WHAT THE EXERCISE ASKS:
Please retype the listing exactly as it appears, skipping each picture.

□ □ □ □ □

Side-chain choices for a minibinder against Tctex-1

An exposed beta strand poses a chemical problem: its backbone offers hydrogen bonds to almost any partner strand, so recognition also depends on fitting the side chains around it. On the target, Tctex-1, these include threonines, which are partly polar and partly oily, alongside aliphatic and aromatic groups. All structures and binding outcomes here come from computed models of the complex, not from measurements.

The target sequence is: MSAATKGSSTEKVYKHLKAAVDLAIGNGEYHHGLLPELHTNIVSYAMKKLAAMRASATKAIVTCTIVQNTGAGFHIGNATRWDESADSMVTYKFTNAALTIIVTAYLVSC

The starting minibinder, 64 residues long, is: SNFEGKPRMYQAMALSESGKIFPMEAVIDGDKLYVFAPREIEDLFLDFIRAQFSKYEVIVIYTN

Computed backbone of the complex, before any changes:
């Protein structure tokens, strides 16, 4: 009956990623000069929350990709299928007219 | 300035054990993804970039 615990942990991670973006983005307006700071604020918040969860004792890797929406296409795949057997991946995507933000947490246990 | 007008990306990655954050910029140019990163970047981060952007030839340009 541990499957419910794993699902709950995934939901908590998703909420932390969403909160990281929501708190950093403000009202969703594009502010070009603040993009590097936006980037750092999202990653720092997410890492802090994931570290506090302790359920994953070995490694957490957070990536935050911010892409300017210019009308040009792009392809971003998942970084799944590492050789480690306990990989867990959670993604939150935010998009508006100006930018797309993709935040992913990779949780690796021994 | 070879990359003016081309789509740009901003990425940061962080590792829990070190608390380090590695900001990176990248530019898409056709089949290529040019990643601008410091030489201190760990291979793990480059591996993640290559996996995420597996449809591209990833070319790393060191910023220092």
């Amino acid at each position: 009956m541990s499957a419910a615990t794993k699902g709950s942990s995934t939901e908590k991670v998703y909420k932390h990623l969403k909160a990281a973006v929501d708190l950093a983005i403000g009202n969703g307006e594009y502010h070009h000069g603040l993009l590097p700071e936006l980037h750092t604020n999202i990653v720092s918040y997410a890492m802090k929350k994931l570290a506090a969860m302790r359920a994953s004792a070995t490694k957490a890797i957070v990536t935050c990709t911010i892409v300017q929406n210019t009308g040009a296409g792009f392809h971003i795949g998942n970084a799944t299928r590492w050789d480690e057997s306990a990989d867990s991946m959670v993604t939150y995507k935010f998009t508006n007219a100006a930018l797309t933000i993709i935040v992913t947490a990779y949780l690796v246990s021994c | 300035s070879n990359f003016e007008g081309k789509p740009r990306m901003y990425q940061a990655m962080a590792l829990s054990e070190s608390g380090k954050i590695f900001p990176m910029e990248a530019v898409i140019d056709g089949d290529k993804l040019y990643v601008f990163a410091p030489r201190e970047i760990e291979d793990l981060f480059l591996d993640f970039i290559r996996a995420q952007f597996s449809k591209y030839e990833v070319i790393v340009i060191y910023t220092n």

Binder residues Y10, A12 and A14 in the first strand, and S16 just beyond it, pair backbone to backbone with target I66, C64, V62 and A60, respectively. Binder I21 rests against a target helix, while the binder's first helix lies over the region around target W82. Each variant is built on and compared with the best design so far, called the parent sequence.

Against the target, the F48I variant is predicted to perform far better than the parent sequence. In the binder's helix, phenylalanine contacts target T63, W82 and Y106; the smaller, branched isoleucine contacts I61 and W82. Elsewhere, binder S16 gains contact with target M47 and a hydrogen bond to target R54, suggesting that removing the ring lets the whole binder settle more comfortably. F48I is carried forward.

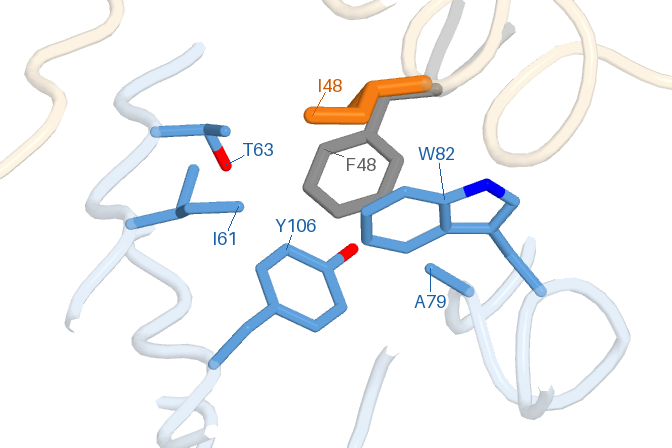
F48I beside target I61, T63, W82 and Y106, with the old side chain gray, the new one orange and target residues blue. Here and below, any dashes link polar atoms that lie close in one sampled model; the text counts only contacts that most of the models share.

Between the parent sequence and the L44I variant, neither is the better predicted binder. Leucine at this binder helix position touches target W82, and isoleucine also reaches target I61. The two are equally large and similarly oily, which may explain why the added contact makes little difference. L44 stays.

□ □ □ □ □

OUTPUT FOR THIS TASK:
Side-chain choices for a minibinder against Tctex-1

An exposed beta strand poses a chemical problem: its backbone offers hydrogen bonds to almost any partner strand, so recognition also depends on fitting the side chains around it. On the target, Tctex-1, these include threonines, which are partly polar and partly oily, alongside aliphatic and aromatic groups. All structures and binding outcomes here come from computed models of the complex, not from measurements.

The target sequence is: MSAATKGSSTEKVYKHLKAAVDLAIGNGEYHHGLLPELHTNIVSYAMKKLAAMRASATKAIVTCTIVQNTGAGFHIGNATRWDESADSMVTYKFTNAALTIIVTAYLVSC

The starting minibinder, 64 residues long, is: SNFEGKPRMYQAMALSESGKIFPMEAVIDGDKLYVFAPREIEDLFLDFIRAQFSKYEVIVIYTN

Computed backbone of the complex, before any changes:
């Protein structure tokens, strides 16, 4: 009956990623000069929350990709299928007219 | 300035054990993804970039 615990942990991670973006983005307006700071604020918040969860004792890797929406296409795949057997991946995507933000947490246990 | 007008990306990655954050910029140019990163970047981060952007030839340009 541990499957419910794993699902709950995934939901908590998703909420932390969403909160990281929501708190950093403000009202969703594009502010070009603040993009590097936006980037750092999202990653720092997410890492802090994931570290506090302790359920994953070995490694957490957070990536935050911010892409300017210019009308040009792009392809971003998942970084799944590492050789480690306990990989867990959670993604939150935010998009508006100006930018797309993709935040992913990779949780690796021994 | 070879990359003016081309789509740009901003990425940061962080590792829990070190608390380090590695900001990176990248530019898409056709089949290529040019990643601008410091030489201190760990291979793990480059591996993640290559996996995420597996449809591209990833070319790393060191910023220092």
């Amino acid at each position: 009956m541990s499957a419910a615990t794993k699902g709950s942990s995934t939901e908590k991670v998703y909420k932390h990623l969403k909160a990281a973006v929501d708190l950093a983005i403000g009202n969703g307006e594009y502010h070009h000069g603040l993009l590097p700071e936006l980037h750092t604020n999202i990653v720092s918040y997410a890492m802090k929350k994931l570290a506090a969860m302790r359920a994953s004792a070995t490694k957490a890797i957070v990536t935050c990709t911010i892409v300017q929406n210019t009308g040009a296409g792009f392809h971003i795949g998942n970084a799944t299928r590492w050789d480690e057997s306990a990989d867990s991946m959670v993604t939150y995507k935010f998009t508006n007219a100006a930018l797309t933000i993709i935040v992913t947490a990779y949780l690796v246990s021994c | 300035s070879n990359f003016e007008g081309k789509p740009r990306m901003y990425q940061a990655m962080a590792l829990s054990e070190s608390g380090k954050i590695f900001p990176m910029e990248a530019v898409i140019d056709g089949d290529k993804l040019y990643v601008f990163a410091p030489r201190e970047i760990e291979d793990l981060f480059l591996d993640f970039i290559r996996a995420q952007f597996s449809k591209y030839e990833v070319i790393v340009i060191y910023t220092n």

Binder residues Y10, A12 and A14 in the first strand, and S16 just beyond it, pair backbone to backbone with target I66, C64, V62 and A60, respectively. Binder I21 rests against a target helix, while the binder's first helix lies over the region around target W82. Each variant is built on and compared with the best design so far, called the parent sequence.

Against the target, the F48I variant is predicted to perform far better than the parent sequence. In the binder's helix, phenylalanine contacts target T63, W82 and Y106; the smaller, branched isoleucine contacts I61 and W82. Elsewhere, binder S16 gains contact with target M47 and a hydrogen bond to target R54, suggesting that removing the ring lets the whole binder settle more comfortably. F48I is carried forward.

F48I beside target I61, T63, W82 and Y106, with the old side chain gray, the new one orange and target residues blue. Here and below, any dashes link polar atoms that lie close in one sampled model; the text counts only contacts that most of the models share.

Between the parent sequence and the L44I variant, neither is the better predicted binder. Leucine at this binder helix position touches target W82, and isoleucine also reaches target I61. The two are equally large and similarly oily, which may explain why the added contact makes little difference. L44 stays.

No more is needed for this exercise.